Die Racing-Saison neigt sich dem Ende, doch ein Höhepunkt steht noch aus: der hochdotierte Macao-Grand-Prix Mitte November, neben der Isle of Man-TT das bedeutendste Straßenrennen. Auch in diesem Jahr treten zahlreiche internationale Top-Piloten an, werden auf der Berg-und-Tal-Bahn durch die Schluchten der fernöstlichen Metropole und ihr hügeliges Umland um die Positionen fighten.
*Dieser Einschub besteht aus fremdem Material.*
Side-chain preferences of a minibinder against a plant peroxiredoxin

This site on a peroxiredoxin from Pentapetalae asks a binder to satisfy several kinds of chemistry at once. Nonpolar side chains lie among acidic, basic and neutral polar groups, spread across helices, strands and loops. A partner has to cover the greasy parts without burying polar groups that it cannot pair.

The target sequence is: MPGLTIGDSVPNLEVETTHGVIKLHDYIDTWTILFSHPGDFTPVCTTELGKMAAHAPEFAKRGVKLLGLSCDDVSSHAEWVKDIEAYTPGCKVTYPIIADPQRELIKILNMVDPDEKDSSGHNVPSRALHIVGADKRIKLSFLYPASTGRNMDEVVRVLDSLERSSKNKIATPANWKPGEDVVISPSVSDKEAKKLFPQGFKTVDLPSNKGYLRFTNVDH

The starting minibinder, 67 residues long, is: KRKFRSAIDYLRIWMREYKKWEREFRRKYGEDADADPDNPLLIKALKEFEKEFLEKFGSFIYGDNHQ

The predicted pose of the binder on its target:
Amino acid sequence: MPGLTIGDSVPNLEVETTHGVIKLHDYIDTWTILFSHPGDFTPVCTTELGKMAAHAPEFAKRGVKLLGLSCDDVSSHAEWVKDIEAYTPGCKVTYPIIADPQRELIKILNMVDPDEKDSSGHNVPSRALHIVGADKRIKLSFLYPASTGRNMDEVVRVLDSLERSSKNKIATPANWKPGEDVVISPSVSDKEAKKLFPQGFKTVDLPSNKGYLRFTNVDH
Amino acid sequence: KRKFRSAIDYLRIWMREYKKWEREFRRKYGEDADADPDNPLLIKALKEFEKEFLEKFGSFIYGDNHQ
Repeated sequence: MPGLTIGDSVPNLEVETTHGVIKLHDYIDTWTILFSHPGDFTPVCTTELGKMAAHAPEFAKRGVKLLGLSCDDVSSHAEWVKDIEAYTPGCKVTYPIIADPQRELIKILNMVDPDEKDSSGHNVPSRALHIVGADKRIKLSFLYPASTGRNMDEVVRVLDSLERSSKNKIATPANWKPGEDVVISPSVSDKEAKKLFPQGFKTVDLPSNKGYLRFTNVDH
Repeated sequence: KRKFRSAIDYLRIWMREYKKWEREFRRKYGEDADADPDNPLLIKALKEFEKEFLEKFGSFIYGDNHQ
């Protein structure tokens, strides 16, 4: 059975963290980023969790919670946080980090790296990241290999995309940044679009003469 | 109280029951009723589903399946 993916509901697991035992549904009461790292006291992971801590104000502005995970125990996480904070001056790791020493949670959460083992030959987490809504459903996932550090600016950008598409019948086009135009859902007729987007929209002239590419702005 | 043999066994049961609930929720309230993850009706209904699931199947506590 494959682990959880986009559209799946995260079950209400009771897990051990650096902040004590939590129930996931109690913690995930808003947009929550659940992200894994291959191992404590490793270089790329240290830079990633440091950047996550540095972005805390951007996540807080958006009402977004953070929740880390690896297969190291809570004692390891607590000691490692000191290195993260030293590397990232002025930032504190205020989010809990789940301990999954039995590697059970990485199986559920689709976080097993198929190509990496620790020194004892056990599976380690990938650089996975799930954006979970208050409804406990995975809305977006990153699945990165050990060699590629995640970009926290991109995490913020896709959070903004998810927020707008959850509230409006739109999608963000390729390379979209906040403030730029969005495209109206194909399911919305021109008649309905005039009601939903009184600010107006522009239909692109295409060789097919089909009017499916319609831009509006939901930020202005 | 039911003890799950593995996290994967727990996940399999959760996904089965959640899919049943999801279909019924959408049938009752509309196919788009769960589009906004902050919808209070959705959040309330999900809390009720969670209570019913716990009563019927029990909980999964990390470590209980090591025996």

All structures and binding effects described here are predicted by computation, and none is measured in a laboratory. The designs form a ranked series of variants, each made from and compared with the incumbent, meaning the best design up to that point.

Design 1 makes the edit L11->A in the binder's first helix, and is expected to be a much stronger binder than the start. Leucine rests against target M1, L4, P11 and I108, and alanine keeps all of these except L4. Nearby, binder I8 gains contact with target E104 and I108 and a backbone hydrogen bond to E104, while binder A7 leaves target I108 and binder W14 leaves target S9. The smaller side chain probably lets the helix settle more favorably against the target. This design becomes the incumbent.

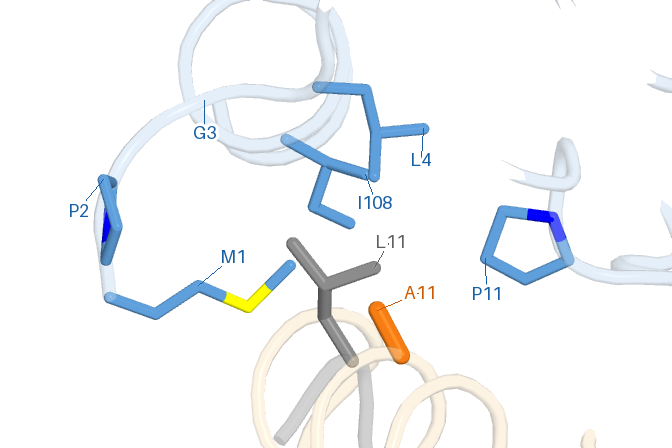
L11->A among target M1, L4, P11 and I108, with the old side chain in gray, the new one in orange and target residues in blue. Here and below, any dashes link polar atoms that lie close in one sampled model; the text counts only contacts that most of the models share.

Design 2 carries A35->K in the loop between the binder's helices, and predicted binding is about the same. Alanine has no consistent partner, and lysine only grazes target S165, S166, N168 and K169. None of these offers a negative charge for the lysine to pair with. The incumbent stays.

Mit Siegesambitionen dabei: MOTORRAD-Mitarbeiter Markus Barth.Bereits seit 1998 feiert der Test- und Rennfahrer Macao-Erfolge, weiß, dass es hier nicht nur auf Speed, sondern auch auf Köpfchen und Strategie ankommt. Seine eindrucksvolle Bilanz: 1999 Sieg in der 600er-Klasse, 2000 Triumph bei den 750ern, vierter Gesamtrang 2001. Das Ziel für 2002: der Gesamtsieg.Kein leichtes Unterfangen, gilt es doch, die englische Superbike-Elite zu schlagen, die mittlerweile mit getunten Suzuki GSX-R 1000 und Yamaha YZF-R1 antritt. Allerdings steht auch Markus gut gerüstet am Start: Der renommierte Schweizer Tuner Emil Weber rüstet mit Kawasaki-Unterstützung ein ZX-7R-Superbike mit 840-cm3-Motor auf, Reifengigant Pirelli steuert siegfähige Slicks bei.Eine schlagkräftige Kombination, die ihr Potenzial bei ersten Tests bereits unter Beweis gestellt hat. Im Rahmen eines Speer-Training erreichte Markus auf der Rennstrecke im italienischen Misano auf Anhieb Topzeiten, war restlos begeistert von der Performance dieses Super-Superbikes. Die Zeichen stehen also günstig für einen Erfolg beim Straßenklassiker. MOTORRAD drückt alle Daumen.